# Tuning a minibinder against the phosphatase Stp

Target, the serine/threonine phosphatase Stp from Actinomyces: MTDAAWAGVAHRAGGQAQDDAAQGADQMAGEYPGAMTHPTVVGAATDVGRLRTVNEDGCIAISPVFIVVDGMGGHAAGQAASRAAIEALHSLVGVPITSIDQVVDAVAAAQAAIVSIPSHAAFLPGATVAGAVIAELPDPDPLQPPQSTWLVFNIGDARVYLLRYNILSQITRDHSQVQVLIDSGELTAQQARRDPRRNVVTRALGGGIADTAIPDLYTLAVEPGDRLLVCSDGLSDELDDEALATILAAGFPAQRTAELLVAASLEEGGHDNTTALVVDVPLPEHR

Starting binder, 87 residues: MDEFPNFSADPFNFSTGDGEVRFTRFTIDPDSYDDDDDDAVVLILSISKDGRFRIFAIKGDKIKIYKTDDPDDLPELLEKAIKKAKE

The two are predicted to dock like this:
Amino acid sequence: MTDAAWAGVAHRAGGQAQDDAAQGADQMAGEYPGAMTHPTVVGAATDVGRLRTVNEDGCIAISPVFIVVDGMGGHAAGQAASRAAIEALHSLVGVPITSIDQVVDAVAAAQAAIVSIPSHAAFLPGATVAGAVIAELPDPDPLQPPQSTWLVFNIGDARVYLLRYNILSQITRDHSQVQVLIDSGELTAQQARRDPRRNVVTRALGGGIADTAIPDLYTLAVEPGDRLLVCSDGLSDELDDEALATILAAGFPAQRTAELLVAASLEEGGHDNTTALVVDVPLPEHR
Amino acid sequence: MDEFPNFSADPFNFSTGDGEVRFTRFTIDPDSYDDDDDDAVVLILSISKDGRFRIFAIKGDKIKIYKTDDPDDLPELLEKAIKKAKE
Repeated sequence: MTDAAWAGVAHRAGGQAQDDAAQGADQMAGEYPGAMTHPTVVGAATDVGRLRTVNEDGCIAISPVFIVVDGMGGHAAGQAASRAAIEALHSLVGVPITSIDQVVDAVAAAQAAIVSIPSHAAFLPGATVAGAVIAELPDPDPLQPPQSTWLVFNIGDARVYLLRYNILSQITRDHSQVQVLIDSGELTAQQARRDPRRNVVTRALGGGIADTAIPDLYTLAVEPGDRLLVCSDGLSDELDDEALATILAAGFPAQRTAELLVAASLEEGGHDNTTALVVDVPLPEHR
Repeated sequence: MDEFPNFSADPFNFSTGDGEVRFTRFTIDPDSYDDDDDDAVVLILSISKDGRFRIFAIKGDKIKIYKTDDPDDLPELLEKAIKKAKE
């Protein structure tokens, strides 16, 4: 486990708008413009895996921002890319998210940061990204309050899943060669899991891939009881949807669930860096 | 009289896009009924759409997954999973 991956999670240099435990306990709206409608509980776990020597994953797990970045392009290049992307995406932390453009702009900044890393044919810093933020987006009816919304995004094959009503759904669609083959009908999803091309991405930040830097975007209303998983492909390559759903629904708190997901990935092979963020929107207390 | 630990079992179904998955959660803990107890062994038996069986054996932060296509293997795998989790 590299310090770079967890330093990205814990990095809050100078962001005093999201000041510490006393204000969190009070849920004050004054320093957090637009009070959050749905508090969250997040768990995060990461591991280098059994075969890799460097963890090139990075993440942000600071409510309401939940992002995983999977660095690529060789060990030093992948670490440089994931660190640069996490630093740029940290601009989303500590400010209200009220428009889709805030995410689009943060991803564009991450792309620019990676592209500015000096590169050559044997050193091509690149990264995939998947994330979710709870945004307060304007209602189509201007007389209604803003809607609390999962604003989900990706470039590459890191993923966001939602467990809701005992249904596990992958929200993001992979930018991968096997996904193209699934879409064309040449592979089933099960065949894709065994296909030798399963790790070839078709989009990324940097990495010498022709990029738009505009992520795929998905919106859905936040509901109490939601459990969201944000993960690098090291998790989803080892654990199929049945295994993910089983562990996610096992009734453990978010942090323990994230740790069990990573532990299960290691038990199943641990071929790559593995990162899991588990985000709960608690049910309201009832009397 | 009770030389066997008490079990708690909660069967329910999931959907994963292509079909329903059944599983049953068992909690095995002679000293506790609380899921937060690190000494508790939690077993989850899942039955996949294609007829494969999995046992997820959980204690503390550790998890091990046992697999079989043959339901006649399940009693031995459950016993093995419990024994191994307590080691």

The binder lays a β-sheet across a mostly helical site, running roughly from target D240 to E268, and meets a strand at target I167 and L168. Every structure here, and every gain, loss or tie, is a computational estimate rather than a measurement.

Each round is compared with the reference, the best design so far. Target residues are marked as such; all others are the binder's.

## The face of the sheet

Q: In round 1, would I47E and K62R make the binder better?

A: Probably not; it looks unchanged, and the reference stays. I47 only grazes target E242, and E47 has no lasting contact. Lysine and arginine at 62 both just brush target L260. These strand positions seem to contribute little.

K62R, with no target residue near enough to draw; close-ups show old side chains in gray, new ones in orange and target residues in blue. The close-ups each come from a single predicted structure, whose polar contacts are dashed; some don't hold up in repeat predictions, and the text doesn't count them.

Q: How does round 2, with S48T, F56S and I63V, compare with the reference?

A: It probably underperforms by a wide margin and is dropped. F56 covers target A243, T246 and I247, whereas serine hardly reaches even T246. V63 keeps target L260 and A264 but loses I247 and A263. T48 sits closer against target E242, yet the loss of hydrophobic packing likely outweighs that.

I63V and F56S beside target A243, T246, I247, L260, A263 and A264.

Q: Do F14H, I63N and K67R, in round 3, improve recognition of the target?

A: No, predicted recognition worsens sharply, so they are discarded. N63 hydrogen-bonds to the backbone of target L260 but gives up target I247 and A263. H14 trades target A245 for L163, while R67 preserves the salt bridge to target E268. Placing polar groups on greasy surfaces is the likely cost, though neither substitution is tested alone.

=== EXERCISE DETAILS ===
Could you state the number of lines above in which the word "residues" appears? Give that number by itself.

=== TASK ANSWER ===
3